Marion Crain & Ken Matheny
87 Geo. Wash. L. Rev. 56
In the waning months of 2017, Americans endured an almost daily barrage of news reports describing sexual harassment by powerful men in entertainment, media, politics, and law. The media focus continued in 2018 as reactions proliferated, ranging from walkouts at Google by workers protesting the company’s handling of sexual-misconduct allegations against its male executives, to new initiatives by government agencies and private firms designed to reduce the incidence of sexual harassment and to promptly remediate it when it occurs. Although sexual harassment had been headline news before—most notably, during the 1991 Anita Hill–Clarence Thomas debacle—never had so many victims joined hands and come forward demanding change. The media spotlight presented a tremendous opportunity to reframe sexual harassment from an individual, personal, and idiosyncratic instance of sexual desire to a common abuse of gender and economic power affecting millions of working women and men on a daily basis. Feminist legal scholars have known for years that expectations about appropriate gender roles create an environment where sexual harassment functions to protect male privilege. Nevertheless, the message that sexual harassment is a systemic feature of workplace gender inequality never reached the general public. Instead, the mainstream media’s systematic focus on sexual harassment as a twisted manifestation of male sexual desire grabbed headlines and implied that when the harasser is discharged, the story ends. But sexual harassment is about much more than men behaving badly. It is a structural problem linked to unequal pay and occupational segregation by sex.

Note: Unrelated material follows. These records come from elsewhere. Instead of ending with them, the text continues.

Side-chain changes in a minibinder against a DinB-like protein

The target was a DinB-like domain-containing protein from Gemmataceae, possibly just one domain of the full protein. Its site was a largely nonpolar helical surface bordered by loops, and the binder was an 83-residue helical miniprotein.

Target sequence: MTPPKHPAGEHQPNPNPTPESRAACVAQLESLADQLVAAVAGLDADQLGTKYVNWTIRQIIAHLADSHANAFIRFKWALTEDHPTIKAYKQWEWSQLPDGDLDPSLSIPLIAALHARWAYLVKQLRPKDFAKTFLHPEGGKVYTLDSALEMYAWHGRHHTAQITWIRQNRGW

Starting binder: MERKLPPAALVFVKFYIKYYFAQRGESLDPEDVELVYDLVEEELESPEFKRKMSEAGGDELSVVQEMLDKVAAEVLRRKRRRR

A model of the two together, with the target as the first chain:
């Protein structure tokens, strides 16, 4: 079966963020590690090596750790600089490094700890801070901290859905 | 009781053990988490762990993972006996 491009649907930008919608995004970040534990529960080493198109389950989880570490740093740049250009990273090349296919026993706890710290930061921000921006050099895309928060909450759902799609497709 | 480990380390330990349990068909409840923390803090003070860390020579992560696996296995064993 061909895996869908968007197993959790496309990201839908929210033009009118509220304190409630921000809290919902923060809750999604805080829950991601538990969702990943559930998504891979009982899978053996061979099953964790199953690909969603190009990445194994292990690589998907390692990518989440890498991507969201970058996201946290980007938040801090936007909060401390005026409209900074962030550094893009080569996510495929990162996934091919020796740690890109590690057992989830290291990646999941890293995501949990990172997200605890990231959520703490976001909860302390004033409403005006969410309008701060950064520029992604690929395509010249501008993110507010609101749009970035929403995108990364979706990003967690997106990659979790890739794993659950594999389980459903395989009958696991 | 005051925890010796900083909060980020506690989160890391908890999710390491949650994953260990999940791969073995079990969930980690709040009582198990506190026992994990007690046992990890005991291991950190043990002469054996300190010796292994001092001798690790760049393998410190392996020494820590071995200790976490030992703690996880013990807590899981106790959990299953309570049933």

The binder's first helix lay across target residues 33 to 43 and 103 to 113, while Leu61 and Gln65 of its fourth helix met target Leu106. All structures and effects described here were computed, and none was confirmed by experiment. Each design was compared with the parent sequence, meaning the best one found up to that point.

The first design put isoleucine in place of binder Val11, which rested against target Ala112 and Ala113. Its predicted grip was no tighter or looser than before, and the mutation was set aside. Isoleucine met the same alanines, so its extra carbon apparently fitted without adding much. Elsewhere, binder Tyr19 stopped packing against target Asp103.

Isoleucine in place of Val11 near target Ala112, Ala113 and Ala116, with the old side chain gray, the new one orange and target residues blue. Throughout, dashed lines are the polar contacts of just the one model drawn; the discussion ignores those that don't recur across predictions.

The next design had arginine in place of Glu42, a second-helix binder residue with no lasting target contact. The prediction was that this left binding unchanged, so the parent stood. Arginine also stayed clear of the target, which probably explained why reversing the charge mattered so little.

One might think that labor unions would come forward as advocates for such a large segment of workers suffering economic disadvantage in the workplace. Yet despite the frequent use of the word “solidarity” in media reports about #MeToo, organized labor was conspicuously absent from the dialogue. Although union leaders made public statements denouncing sexual harassment and promised to redouble union efforts to eradicate it, most disclaimed legal responsibility for preventing and addressing sexual harassment in the workplace. Not all the blame for labor’s passive stance can be laid at labor’s doorstep, however. Unions are hamstrung by a legal structure that creates a fundamental role conflict where they represent a workforce that includes both potential harassers and victims, and National Labor Relations Act protection for worker concerted action for mutual aid has been cabined by courts and the National Labor Relations Board to the point that labor’s tradition of solidarity is barely recognizable.